If you are not a diver but want to buy one for yourself or you’re someone who enjoys water activities like snorkeling and swimming, there is no need to worry; dive watches can be purchased by anybody with an eye for style.
That’s correct. You can buy a dive watch even if you’re not a diver. The value of owning a diving watch has long been disputed among fans and specialists alike, with opinions ranging from one extreme to the other. While some may think it weird that a non-diver would want to wear such a complex timepiece, others may believe its added features are well worth the price.
Diving computers are a great alternative to consider if you’re a diver looking for a new timepiece. They are often more expensive than standard wristwatches, but the additional functionality makes them well worth the extra cost.

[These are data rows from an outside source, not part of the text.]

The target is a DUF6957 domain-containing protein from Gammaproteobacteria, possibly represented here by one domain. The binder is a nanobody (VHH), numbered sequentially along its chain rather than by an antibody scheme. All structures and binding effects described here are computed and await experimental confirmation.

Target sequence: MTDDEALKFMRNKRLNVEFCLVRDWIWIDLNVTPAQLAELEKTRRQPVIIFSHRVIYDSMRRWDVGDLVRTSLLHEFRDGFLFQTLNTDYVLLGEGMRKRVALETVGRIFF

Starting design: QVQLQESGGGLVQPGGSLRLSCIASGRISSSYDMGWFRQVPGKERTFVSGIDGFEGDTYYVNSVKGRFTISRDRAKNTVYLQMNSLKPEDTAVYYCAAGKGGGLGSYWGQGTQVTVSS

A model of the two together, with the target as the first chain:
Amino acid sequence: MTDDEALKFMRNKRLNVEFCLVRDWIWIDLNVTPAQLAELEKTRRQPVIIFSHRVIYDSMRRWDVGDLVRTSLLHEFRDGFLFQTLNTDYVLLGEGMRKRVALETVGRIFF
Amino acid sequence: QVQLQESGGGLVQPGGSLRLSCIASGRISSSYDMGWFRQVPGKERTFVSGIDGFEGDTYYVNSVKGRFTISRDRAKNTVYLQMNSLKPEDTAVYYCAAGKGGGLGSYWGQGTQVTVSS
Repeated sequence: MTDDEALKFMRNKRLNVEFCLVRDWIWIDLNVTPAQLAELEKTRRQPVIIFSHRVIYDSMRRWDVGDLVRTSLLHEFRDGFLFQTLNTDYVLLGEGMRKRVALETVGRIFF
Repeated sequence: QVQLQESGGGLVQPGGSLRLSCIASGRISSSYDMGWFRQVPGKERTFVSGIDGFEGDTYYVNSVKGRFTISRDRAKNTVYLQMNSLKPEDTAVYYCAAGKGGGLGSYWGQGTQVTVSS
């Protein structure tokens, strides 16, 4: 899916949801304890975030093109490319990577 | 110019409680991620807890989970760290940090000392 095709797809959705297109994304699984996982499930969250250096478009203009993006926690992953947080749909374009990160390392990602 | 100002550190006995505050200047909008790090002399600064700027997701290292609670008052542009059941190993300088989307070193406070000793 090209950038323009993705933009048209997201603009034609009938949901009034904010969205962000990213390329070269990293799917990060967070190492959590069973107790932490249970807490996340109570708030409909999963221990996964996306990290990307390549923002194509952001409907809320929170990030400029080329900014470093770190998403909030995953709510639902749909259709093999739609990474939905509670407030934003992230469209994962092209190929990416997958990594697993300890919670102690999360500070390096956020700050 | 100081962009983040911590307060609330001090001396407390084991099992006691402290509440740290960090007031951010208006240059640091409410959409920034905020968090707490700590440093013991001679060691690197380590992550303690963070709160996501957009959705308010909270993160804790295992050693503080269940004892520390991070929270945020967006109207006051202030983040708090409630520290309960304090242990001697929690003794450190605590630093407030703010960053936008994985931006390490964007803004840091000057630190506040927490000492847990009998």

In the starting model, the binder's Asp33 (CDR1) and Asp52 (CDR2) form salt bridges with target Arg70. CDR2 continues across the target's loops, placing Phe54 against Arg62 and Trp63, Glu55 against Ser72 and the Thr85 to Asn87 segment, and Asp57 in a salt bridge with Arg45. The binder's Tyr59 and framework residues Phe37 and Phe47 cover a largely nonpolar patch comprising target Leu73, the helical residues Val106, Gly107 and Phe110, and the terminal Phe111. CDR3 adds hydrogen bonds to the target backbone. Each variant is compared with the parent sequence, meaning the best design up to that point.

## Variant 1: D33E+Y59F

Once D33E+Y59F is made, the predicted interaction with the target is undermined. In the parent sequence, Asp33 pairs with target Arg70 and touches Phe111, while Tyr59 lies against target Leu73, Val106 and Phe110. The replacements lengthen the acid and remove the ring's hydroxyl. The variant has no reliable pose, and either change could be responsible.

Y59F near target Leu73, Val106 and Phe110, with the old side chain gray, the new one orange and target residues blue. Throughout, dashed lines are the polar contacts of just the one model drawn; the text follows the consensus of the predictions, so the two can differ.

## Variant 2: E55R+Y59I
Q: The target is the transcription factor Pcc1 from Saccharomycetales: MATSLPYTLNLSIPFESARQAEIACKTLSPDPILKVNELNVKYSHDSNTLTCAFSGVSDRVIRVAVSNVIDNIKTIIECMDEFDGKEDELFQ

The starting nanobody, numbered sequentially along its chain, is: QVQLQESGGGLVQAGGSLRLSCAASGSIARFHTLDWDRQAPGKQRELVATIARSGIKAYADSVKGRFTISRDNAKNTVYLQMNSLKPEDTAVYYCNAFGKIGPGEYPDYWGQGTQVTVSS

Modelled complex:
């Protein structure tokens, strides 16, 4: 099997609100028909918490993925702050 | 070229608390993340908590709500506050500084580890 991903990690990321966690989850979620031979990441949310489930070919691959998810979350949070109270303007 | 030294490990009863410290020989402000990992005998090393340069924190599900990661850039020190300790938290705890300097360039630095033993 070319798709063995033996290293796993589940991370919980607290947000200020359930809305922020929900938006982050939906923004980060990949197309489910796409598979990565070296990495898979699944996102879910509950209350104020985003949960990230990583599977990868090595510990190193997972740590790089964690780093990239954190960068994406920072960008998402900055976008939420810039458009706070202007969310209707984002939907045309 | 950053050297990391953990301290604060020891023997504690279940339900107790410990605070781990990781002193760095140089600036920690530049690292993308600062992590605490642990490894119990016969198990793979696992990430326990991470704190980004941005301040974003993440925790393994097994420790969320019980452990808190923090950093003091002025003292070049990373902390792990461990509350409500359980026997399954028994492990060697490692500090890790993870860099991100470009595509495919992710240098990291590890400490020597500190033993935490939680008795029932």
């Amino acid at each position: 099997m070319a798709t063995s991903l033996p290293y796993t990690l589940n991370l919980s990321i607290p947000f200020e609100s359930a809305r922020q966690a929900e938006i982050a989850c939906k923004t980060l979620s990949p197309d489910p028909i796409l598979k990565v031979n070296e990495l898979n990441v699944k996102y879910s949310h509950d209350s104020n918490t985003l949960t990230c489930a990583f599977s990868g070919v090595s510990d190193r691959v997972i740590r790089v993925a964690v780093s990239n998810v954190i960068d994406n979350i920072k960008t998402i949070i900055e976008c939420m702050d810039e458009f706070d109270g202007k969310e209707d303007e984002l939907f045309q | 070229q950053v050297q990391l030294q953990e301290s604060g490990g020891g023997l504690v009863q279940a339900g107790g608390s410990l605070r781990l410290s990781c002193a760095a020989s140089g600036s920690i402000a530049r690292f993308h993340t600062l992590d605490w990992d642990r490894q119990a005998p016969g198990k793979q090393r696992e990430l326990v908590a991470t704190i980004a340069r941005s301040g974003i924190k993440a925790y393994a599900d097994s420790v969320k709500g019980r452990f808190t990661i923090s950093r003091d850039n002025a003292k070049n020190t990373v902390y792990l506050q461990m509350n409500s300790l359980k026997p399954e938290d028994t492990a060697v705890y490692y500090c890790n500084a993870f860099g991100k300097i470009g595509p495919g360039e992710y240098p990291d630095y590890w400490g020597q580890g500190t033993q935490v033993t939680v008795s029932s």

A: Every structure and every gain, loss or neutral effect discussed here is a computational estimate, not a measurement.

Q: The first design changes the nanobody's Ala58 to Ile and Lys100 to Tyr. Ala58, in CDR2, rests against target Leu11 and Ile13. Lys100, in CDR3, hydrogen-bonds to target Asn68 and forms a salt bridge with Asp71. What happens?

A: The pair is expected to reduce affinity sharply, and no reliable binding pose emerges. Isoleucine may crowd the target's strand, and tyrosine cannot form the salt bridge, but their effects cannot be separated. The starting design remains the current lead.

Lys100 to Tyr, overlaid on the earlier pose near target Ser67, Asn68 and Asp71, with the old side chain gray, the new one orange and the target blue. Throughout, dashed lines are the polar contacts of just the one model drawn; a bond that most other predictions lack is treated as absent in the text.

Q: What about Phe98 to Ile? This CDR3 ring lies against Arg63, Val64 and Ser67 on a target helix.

What’s Next for Scuba Diving Computers?
As you can see, scuba diving computers are undergoing a period of rapid development. Since their early days as basic depth finders, these machines have seen significant growth. They’ve come a long way from simply letting you know how deep you are.

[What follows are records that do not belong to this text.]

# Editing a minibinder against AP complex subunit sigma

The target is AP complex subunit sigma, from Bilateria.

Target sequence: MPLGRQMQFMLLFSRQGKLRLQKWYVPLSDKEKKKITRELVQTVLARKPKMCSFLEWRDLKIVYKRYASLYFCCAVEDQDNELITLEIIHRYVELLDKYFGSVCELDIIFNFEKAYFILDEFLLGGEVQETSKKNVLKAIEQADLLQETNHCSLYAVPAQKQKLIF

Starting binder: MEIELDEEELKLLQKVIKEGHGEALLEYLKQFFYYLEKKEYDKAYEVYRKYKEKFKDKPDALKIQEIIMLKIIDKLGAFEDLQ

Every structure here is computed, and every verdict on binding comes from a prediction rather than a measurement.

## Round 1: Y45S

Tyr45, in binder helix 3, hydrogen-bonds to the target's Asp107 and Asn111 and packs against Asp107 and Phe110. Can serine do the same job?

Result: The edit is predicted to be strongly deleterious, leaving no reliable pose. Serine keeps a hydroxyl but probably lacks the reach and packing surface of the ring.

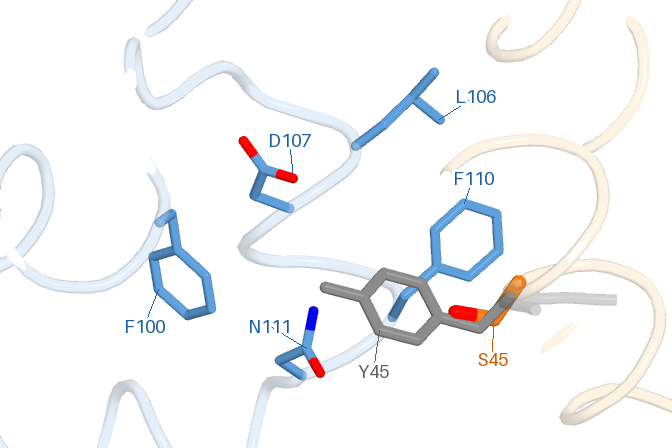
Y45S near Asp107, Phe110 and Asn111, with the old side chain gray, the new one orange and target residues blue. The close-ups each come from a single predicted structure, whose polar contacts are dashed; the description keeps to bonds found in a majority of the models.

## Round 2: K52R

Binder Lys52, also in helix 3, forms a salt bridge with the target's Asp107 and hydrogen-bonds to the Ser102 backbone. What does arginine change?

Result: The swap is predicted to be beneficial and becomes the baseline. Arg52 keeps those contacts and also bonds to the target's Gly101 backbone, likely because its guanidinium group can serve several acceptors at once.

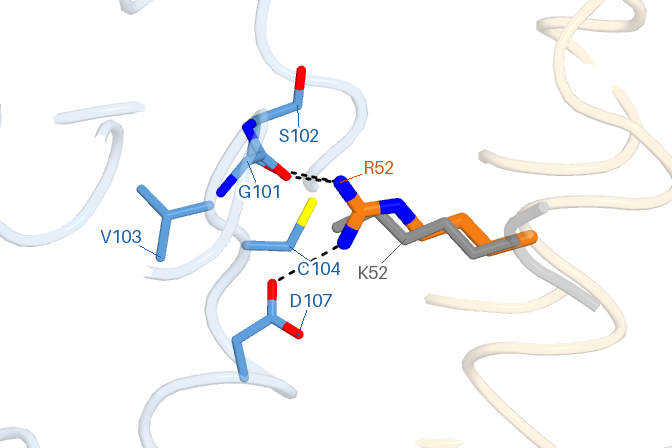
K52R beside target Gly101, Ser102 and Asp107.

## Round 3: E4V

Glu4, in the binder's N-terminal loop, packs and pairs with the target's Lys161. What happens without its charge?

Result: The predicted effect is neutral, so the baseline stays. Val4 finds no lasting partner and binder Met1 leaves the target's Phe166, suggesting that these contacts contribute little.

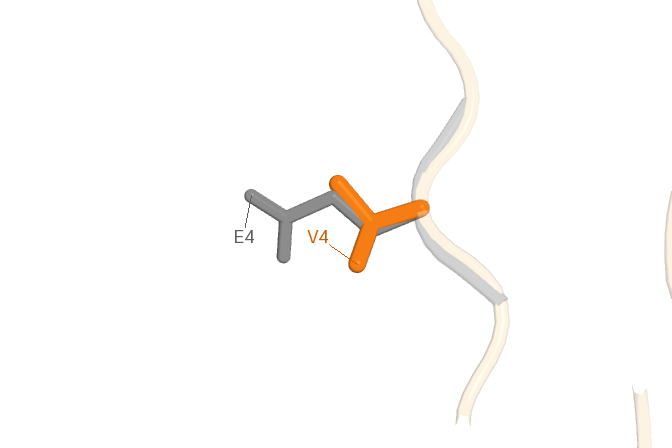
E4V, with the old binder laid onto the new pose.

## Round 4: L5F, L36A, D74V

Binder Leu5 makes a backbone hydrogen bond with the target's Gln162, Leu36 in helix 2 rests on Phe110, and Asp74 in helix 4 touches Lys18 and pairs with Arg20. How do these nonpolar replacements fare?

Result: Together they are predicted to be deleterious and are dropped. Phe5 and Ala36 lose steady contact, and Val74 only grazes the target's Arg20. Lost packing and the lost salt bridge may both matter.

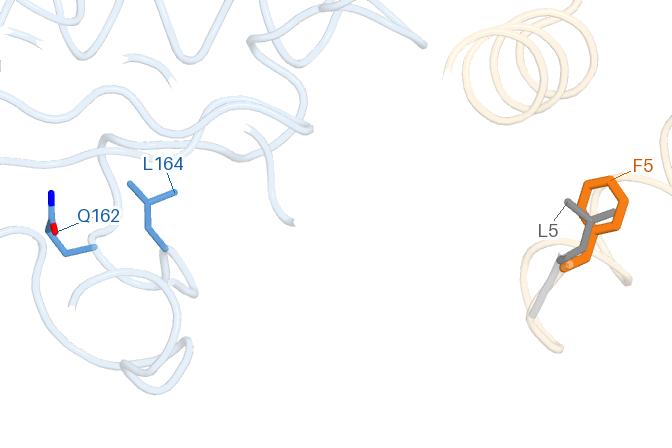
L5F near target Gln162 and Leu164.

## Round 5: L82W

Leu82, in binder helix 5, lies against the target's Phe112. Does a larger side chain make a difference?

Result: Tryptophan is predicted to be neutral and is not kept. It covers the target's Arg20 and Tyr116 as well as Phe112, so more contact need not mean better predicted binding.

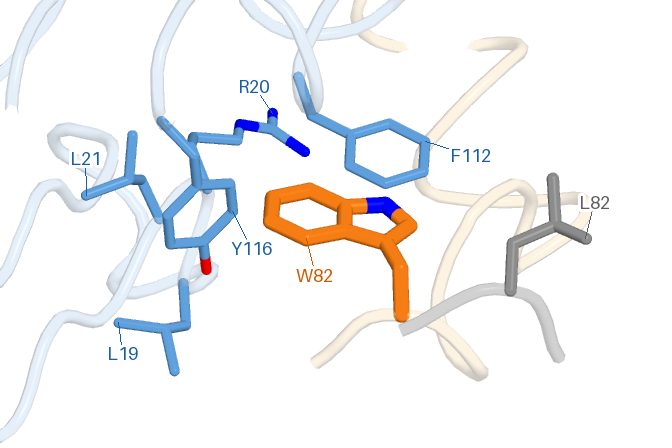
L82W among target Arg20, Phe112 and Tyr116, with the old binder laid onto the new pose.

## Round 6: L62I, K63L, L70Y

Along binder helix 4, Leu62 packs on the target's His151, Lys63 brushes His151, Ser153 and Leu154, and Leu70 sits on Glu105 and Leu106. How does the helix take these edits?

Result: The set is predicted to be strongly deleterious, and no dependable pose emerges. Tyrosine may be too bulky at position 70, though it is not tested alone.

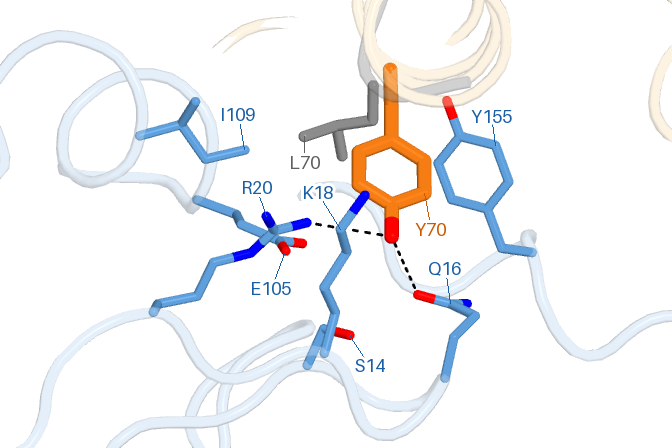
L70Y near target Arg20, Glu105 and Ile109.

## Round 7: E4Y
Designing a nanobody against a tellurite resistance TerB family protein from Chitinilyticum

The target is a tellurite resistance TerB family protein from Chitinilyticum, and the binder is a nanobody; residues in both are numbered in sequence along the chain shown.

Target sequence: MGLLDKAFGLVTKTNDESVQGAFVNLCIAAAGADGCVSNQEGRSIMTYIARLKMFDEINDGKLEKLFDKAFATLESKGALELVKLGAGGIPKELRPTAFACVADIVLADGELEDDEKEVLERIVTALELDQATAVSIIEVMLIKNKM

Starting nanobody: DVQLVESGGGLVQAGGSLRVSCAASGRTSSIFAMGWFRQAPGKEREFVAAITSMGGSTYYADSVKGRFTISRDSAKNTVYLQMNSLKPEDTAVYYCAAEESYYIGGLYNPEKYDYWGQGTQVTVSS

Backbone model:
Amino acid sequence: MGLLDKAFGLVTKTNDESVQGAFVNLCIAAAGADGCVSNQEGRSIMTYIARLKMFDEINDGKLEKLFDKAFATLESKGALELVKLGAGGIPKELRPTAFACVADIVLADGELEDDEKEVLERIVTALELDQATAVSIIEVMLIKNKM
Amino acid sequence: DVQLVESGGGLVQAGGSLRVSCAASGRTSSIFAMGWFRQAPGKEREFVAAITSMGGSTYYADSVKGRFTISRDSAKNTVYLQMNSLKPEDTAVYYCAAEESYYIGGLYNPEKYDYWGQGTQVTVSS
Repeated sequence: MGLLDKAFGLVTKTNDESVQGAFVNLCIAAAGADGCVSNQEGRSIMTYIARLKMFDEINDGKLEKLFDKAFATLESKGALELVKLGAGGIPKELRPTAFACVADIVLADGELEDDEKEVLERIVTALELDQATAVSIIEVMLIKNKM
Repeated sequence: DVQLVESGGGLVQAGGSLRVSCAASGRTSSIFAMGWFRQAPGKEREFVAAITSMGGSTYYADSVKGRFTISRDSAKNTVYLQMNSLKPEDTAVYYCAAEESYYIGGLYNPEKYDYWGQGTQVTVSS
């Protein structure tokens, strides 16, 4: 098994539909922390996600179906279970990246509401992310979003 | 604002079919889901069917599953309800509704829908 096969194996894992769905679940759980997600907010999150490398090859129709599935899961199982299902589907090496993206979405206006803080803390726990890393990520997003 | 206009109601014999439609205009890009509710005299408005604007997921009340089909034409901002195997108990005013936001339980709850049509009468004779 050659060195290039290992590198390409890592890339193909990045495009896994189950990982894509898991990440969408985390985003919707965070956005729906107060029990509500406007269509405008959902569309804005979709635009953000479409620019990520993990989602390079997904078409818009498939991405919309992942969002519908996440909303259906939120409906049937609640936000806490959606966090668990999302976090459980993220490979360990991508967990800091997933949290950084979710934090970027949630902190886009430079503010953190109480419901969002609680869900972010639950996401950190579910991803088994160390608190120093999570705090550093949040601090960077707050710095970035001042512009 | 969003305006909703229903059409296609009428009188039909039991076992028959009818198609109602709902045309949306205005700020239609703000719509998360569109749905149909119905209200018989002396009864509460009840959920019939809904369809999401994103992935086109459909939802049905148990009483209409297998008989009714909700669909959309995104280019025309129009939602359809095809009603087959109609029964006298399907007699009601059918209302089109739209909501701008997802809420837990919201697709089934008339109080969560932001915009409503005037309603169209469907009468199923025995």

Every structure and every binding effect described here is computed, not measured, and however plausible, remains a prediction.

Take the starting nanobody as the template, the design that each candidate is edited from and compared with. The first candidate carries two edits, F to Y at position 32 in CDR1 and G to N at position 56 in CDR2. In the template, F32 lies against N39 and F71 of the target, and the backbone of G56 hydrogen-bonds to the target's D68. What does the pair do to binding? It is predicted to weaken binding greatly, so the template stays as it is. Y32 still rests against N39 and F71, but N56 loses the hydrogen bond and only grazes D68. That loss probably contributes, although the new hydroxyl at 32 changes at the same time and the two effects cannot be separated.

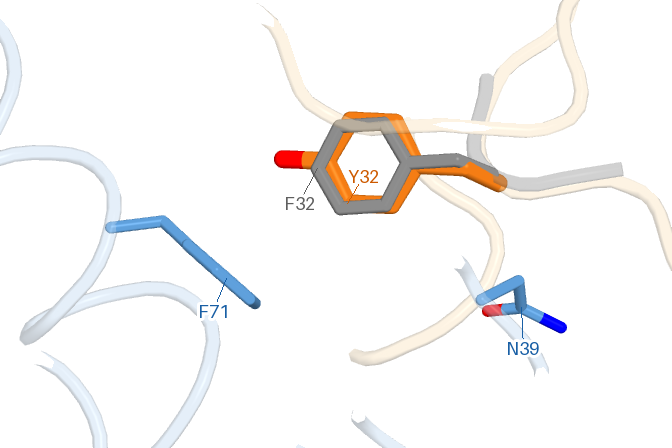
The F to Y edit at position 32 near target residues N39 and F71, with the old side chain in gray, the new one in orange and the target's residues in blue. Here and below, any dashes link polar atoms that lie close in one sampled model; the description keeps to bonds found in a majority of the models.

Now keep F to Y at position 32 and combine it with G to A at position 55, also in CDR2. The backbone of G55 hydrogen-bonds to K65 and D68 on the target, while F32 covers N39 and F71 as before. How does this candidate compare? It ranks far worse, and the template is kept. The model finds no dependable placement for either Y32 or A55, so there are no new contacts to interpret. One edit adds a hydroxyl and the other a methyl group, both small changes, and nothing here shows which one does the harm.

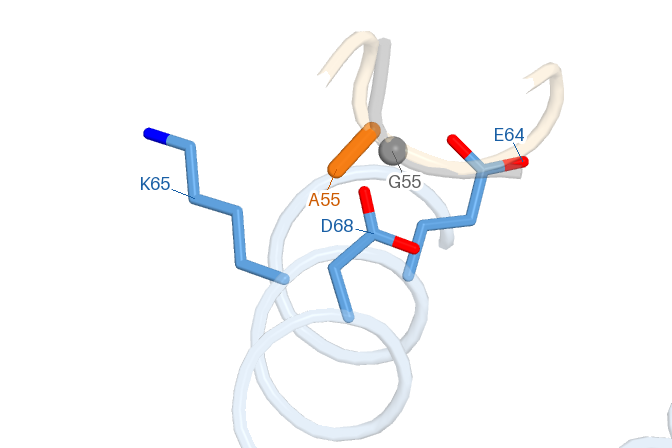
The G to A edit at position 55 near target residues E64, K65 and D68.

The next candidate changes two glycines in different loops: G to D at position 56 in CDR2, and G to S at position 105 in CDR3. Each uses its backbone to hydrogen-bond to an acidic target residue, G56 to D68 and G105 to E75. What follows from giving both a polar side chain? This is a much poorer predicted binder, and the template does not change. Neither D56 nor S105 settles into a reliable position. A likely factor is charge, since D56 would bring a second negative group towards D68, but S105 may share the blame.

They can monitor your dive duration and depth, notify you when your oxygen supply is low, and provide data about your immediate surroundings.
Not only that! You can now swim without removing your wrist computer, as newer models are starting to include smartwatch-like functionality like notifications and fitness monitoring directly into the gadget.
Next Steps? We can’t wait to see what comes next in this quickly evolving industry, and I think it’s safe to say that divers worldwide will welcome the improvements.
Erin Channing is a budding writer, soon to be wife and all around fun seeker! No cats, no dogs, just a few fish and a pet parakeet named Jelly. You can find Erika’s reviews and stories on several websites sites including Hardwork Theory, Medium, Little Miss Spider and more. New to camping and backpacking, she brings a fresh perspective to everything outdoors.